By Stephen Gossett in News on Dec 29, 2016 6:18PM
Getty Images / Photo: Scott Olson
Chicago will soon turn the calendar on a staggeringly violent year, with more than 770 homicides compared to 468 in 2015. As the violence has persisted, CPD Superintendent Eddie Johnson has routinely called for tougher sentencing, claiming that police are making the necessary arrests, but prison terms are too soft.
But a professor of criminology at UIC argues that such a method not only wouldn’t fix the problem, but it could compound it, by exacerbating the root problem: hopelessness among young black men in underserved communities.
John Hagedorn, who’s studied extensively on global homicide patterns and Chicago gang culture, told Chicagoist that “the idea that mass incarceration is a solution to violence never really seems to work.”

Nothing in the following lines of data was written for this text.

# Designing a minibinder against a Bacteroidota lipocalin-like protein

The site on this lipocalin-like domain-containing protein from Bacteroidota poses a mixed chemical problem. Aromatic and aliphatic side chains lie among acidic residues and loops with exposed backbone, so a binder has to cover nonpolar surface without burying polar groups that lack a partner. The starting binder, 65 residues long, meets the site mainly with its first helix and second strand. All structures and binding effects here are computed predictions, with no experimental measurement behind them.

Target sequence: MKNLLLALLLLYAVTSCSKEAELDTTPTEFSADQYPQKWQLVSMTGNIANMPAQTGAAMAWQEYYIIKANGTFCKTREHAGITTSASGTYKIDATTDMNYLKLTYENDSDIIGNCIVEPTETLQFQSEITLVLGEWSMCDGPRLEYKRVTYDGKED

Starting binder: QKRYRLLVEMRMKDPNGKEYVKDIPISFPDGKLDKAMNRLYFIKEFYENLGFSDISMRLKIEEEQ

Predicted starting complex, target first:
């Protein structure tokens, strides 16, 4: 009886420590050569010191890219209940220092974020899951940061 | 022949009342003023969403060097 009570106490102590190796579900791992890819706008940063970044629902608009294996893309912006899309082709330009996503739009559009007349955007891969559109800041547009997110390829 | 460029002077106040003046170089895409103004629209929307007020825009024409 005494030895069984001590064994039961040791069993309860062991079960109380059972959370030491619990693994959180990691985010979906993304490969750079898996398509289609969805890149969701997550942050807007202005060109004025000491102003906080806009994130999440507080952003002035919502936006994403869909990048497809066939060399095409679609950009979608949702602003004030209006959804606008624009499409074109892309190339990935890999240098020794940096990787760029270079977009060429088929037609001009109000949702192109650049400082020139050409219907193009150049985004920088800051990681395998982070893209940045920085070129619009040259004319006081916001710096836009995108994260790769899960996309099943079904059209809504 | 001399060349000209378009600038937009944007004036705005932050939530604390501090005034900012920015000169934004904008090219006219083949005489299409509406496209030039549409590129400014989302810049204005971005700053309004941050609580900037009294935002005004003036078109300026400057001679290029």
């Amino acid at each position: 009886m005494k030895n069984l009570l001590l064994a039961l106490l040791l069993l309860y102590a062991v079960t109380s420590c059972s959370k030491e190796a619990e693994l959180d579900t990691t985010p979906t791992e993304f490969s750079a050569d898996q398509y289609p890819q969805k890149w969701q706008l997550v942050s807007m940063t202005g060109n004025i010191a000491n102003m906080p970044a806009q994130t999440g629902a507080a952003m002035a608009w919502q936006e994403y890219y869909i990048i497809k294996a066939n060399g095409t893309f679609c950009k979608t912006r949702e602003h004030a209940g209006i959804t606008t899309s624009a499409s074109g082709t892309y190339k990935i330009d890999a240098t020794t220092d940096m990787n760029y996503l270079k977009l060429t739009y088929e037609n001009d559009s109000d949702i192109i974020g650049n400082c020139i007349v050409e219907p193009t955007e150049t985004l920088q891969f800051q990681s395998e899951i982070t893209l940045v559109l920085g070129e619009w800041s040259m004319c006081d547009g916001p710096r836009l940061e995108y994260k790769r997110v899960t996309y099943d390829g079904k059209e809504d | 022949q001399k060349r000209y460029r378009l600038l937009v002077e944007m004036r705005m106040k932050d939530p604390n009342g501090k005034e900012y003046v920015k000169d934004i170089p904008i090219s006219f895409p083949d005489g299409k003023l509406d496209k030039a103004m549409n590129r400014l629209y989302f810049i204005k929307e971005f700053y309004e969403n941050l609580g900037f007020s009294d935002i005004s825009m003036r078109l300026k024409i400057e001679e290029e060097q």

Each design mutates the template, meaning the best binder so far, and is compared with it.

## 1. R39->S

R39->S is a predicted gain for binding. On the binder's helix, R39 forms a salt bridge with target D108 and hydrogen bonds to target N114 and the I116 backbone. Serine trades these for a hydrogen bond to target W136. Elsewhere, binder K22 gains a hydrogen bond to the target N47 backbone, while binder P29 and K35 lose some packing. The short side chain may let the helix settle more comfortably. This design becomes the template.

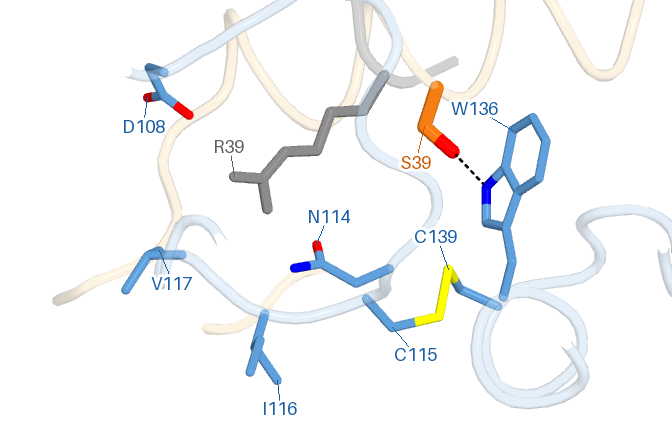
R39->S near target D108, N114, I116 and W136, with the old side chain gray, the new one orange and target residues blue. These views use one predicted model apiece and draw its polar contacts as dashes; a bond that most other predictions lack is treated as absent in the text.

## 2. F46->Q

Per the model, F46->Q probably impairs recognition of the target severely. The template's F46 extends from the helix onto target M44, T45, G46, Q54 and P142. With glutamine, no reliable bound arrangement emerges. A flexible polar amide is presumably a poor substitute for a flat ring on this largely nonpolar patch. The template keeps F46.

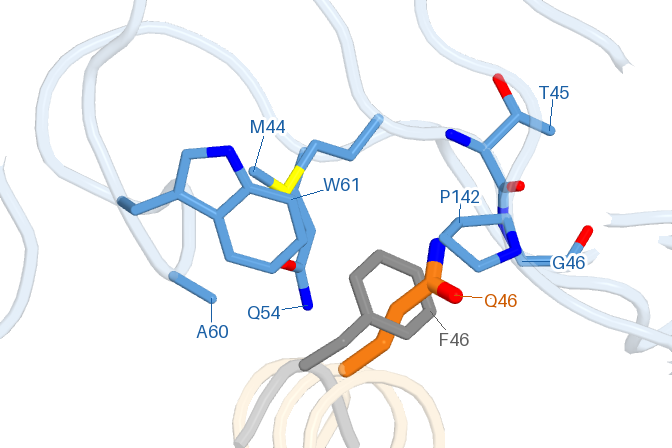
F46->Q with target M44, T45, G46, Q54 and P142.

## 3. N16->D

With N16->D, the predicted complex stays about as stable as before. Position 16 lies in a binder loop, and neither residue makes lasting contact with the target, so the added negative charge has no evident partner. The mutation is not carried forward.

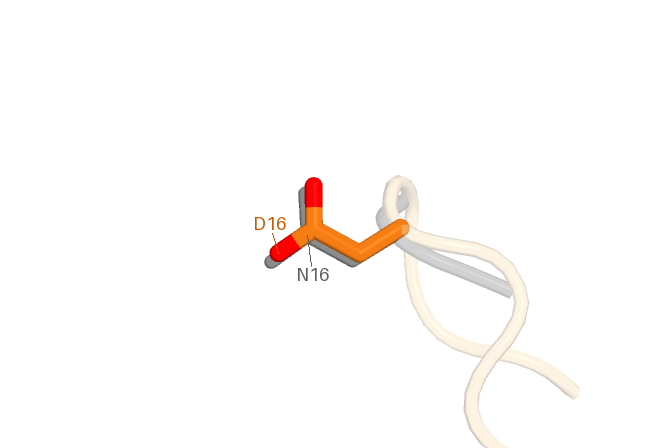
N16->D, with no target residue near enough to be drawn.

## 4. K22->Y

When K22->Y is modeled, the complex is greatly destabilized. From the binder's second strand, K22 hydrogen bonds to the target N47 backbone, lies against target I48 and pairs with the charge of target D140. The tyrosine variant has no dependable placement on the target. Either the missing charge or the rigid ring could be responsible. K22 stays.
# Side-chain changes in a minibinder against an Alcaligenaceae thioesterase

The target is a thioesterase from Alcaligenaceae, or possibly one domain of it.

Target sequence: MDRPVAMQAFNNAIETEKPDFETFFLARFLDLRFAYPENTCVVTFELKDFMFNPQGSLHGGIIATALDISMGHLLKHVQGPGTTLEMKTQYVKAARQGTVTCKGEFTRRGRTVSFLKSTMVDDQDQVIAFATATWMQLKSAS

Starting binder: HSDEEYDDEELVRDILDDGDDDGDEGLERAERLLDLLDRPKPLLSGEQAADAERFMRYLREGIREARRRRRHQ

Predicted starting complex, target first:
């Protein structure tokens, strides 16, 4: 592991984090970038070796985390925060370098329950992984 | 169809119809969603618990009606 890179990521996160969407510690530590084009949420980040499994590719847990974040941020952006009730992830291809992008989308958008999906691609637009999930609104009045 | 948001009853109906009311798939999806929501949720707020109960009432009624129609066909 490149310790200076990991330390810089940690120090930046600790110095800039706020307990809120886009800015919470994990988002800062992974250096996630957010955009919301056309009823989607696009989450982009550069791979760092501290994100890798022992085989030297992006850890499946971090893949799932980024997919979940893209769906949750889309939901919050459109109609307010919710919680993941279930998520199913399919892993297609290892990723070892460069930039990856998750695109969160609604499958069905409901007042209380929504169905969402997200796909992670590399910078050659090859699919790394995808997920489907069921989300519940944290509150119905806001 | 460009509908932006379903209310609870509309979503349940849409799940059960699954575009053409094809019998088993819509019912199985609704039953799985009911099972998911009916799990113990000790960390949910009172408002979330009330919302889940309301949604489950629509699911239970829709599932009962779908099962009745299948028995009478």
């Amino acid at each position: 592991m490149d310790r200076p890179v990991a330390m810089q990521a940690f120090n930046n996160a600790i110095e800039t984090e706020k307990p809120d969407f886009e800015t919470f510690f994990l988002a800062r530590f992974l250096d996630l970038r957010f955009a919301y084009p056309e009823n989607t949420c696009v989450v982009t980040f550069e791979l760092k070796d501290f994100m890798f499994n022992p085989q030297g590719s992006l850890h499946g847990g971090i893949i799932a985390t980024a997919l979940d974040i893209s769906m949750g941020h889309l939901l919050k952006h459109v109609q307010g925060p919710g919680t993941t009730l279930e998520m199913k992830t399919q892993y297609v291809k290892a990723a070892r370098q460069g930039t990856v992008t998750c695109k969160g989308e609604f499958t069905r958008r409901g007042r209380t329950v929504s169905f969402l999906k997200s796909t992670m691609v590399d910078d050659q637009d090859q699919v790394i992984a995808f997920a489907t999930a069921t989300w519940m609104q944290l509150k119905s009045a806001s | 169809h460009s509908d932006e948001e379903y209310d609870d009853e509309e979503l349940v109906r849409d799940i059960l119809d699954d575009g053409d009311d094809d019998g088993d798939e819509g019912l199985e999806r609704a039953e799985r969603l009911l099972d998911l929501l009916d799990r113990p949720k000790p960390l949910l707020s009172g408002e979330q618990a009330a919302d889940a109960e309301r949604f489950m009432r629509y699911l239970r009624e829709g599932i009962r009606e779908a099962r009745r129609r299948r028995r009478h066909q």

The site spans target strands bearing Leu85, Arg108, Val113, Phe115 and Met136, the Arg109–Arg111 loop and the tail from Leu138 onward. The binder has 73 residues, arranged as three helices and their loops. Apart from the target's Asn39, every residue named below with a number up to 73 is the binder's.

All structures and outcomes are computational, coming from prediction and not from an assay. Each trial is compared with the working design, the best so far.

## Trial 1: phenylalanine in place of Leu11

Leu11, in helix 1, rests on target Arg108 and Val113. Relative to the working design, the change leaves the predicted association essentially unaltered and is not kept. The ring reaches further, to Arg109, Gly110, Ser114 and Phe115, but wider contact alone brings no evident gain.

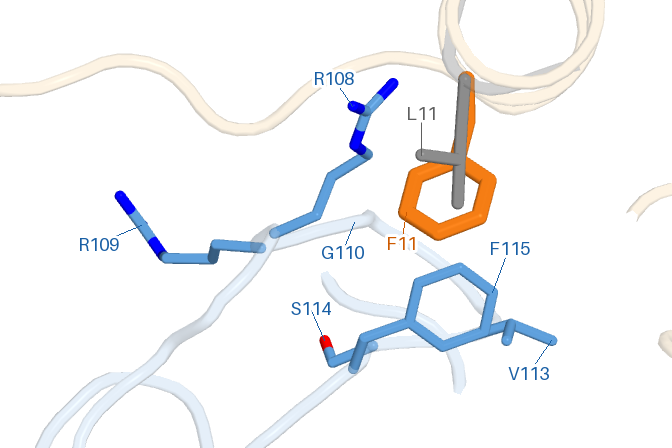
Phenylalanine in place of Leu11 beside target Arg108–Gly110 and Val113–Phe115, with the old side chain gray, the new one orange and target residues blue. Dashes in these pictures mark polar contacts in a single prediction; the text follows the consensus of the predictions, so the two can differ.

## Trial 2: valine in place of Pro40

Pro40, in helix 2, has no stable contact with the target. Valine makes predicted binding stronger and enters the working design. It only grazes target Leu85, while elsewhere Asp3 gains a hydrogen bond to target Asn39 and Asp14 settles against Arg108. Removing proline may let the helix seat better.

“What we know about violence today, it’s spontaneous and situational. It’s not just a few sick people,” Hagedorn said, referring to targeted police approaches. “It’s the product of hopelessness.”
The affected communities must be stabilized and invested in, Hagedorn said. Unlike in New York City, homicide rates in Chicago failed to fall in the ‘90s because here the city “sent police into the projects” whereas New York “embarked on a massive public housing effort,” his studies determined. Gangs were scattered by the destruction of public housing in Chicago; leaders had no control over the newly fragmented gangs; and that volatility has increased over the last two years, he said.
Race is also a key factor: “If gangs were the problem then you’d have as many Latino homicide offenders and victims as you do African American,” he said. He mentioned school closings in predominantly black neighborhoods as a factor that contributes to feelings of hopelessness, which leads young men toward gangs.
The UNODC’s Global Study on Homicides found that murder levels are directly related to lack of development, and large jumps or declines in that rate are the result of gang wars. “With the black homicide of the last two years—a different kind of gang war—both criteria apply directly to Chicago,” he said.
Comparing violent crime in Chicago to cities like New York and Los Angeles also misses the point, Hagedorn said. "Chicago reverted to Midwest mean: we're not quite as high as Detroit or St. Louis; and Milwaukee had higher homicide rates last year." Chicago's rate of roughly 25 homicides per 100,000 people falls more or less in line with other cities in the region, he said.
"These places have not figured out how to provide for communities that need it most," he added.